Design of gefitinib-loaded poly (l-lactic acid) microspheres via a supercritical anti-solvent process for dry powder inhalation.

To develop a safer, more stable and potent formulation of gefitinib (GFB), micro-spheres of GFB encapsulated into poly (l-lactic acid) (PLLA) have been prepared by supercritical anti-solvent (SAS) technology in this study. Operating factors were optimized using a selected OA16 (45) orthogonal array design, and the properties of the raw material and SAS processed samples were characterized by different methods The results show that the GFB-loaded PLLA particles prepared were spherical, having a smaller and narrower particle size compared with raw GFB. The optimal GFB-loaded PLLA sample was prepared with less aggregation, highest GFB loading (15.82%) and smaller size (D50=2.48µm, which meets the size of dry powder inhalers). The results of XRD and DSC indicate that GFB is encapsulated into PLLA matrix in a polymorphic form different from raw GFB. FT-IR results show that the chemical structure of GFB does not change after the SAS process. The results of in vitro release show that the optimal sample release was slower compared with raw GFB particles.

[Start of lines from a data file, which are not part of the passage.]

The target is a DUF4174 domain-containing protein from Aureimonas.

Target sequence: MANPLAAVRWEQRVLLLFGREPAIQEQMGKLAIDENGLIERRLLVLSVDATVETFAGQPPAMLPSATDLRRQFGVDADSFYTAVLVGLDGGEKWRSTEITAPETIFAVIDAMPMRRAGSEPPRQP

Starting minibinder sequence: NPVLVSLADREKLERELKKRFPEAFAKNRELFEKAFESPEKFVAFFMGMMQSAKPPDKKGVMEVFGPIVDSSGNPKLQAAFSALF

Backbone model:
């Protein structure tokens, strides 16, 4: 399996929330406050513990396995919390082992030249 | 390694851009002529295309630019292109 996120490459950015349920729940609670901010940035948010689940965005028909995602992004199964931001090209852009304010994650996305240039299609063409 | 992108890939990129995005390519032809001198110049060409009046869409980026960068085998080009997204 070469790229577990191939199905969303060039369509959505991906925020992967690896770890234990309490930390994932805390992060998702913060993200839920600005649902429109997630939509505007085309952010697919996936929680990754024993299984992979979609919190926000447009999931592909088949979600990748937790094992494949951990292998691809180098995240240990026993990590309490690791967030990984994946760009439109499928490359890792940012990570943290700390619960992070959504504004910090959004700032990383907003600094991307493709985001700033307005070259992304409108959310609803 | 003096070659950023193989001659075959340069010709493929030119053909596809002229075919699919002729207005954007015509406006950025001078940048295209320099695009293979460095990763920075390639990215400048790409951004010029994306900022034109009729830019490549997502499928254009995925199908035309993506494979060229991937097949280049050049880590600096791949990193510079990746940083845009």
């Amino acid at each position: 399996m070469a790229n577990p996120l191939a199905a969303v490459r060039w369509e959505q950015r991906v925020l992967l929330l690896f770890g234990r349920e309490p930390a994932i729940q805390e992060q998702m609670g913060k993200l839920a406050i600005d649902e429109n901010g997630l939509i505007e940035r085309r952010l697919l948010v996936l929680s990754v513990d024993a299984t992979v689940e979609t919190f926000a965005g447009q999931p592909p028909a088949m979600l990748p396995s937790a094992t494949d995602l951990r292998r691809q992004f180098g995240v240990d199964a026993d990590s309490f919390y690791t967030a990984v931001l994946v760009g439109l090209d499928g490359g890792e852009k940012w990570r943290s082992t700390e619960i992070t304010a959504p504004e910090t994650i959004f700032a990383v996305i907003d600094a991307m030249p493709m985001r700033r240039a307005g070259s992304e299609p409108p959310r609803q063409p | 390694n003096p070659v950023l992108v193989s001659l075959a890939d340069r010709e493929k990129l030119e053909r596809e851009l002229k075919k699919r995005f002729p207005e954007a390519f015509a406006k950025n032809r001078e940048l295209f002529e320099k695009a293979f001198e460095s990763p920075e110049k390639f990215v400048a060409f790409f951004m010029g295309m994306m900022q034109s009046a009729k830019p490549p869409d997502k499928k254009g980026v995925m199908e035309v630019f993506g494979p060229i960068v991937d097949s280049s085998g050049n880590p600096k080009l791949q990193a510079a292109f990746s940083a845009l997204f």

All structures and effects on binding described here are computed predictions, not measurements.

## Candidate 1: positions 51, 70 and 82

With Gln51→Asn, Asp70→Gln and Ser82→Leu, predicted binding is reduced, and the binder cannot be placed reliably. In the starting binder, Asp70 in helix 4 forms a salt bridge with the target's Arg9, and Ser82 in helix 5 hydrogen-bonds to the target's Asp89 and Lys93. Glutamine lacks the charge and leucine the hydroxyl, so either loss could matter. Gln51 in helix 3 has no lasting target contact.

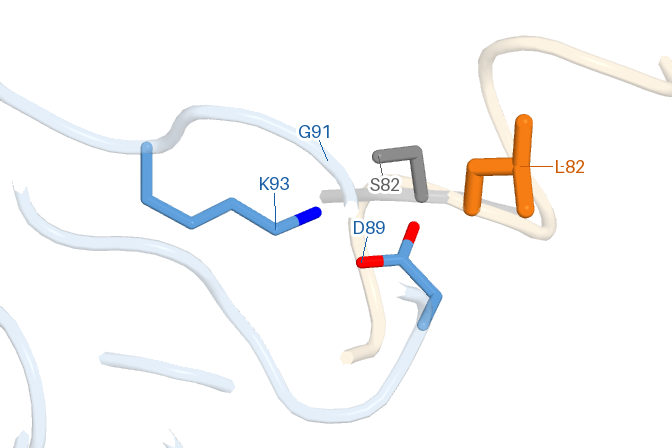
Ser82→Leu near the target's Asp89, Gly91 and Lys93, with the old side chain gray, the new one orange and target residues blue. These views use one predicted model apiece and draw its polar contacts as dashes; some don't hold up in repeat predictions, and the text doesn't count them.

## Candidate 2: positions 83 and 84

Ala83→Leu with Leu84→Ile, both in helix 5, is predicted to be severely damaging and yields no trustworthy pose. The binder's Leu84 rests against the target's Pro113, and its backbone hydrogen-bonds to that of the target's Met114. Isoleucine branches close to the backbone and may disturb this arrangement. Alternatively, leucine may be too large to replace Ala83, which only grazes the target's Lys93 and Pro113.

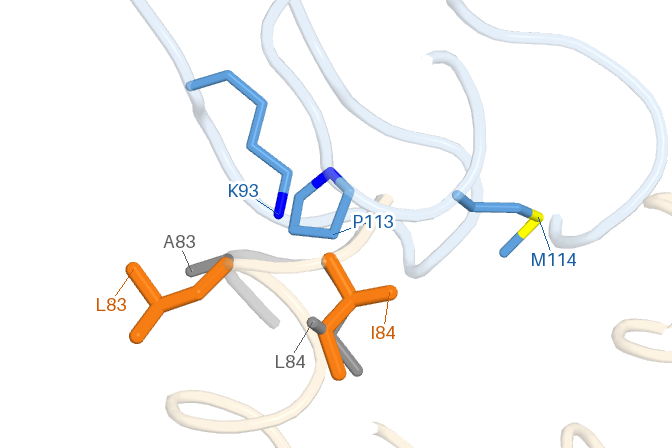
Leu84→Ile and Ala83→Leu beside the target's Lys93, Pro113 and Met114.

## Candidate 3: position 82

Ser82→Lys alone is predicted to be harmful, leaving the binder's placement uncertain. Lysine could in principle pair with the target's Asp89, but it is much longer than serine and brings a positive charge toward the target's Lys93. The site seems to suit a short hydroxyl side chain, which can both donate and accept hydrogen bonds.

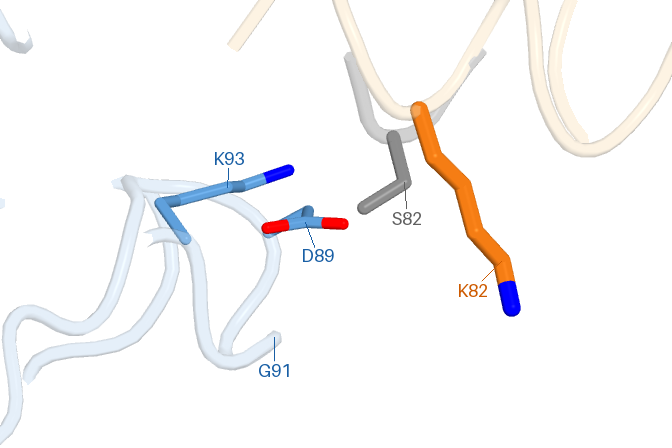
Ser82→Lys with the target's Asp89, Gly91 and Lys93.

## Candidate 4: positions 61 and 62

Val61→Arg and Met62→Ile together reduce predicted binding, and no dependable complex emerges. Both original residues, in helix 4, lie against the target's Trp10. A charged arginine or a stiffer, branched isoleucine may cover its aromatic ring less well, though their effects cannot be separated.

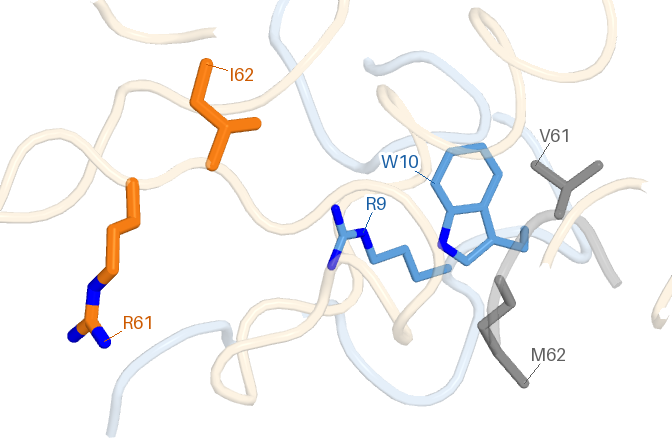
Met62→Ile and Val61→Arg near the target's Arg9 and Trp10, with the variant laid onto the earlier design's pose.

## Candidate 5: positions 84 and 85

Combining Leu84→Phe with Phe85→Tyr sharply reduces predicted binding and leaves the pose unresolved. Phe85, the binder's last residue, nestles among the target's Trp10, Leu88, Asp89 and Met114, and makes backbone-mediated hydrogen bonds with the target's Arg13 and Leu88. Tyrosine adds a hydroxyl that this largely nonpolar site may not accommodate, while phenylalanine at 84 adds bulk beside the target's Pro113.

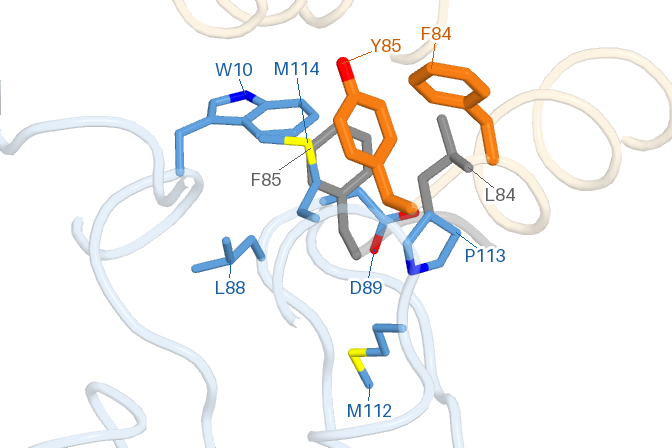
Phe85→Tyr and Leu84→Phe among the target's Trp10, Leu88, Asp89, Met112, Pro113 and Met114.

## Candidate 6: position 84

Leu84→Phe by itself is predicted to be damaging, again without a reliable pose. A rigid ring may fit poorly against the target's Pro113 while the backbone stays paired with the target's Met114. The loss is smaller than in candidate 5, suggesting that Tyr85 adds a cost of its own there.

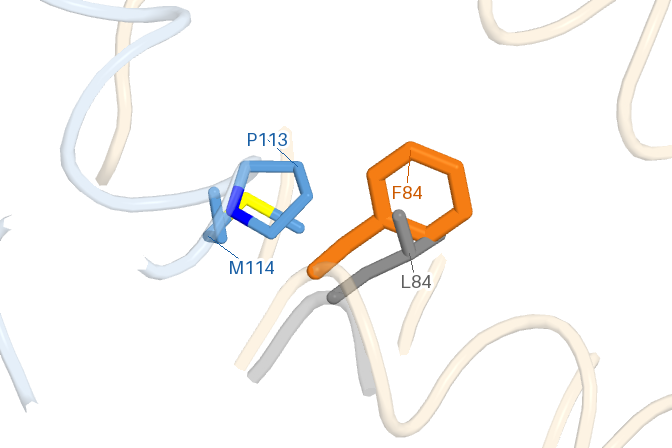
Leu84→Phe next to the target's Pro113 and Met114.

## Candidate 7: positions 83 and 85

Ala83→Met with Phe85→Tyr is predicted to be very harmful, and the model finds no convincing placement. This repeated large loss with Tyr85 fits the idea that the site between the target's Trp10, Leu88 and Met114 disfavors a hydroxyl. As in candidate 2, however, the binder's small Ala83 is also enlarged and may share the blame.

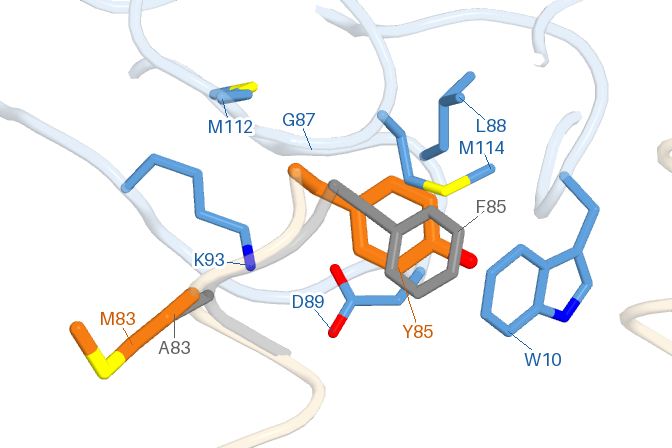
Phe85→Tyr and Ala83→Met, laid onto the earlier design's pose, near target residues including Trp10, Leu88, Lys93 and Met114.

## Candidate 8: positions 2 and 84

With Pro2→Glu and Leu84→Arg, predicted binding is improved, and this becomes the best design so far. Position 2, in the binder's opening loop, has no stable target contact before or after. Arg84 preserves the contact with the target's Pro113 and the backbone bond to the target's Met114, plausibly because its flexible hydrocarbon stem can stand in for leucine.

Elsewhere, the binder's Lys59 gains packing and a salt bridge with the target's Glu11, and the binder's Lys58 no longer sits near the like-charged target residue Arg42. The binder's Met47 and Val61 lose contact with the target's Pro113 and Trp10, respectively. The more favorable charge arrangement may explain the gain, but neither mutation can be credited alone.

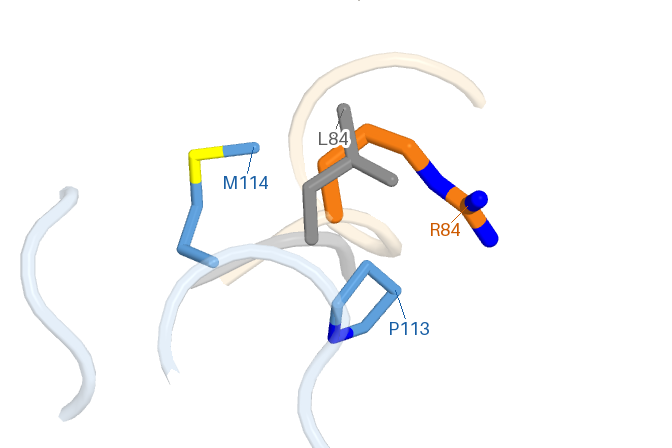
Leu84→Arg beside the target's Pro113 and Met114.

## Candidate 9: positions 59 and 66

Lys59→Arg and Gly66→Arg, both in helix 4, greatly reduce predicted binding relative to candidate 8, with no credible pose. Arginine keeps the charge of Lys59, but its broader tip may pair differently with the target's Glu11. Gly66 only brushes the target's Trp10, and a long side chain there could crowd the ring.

Moreover, the results of in vitro anti-cancer trials show that the optimal sample had a higher cytotoxicity than raw GFB. After blending with sieved lactose, the flowability and aerosolization performance of the optimal sample for DPI were improved, with angle of repose, emitted dose and fine particles fractions from 38.4° to 23°, 63.21% to >90%, 23.37% to >30%, respectively.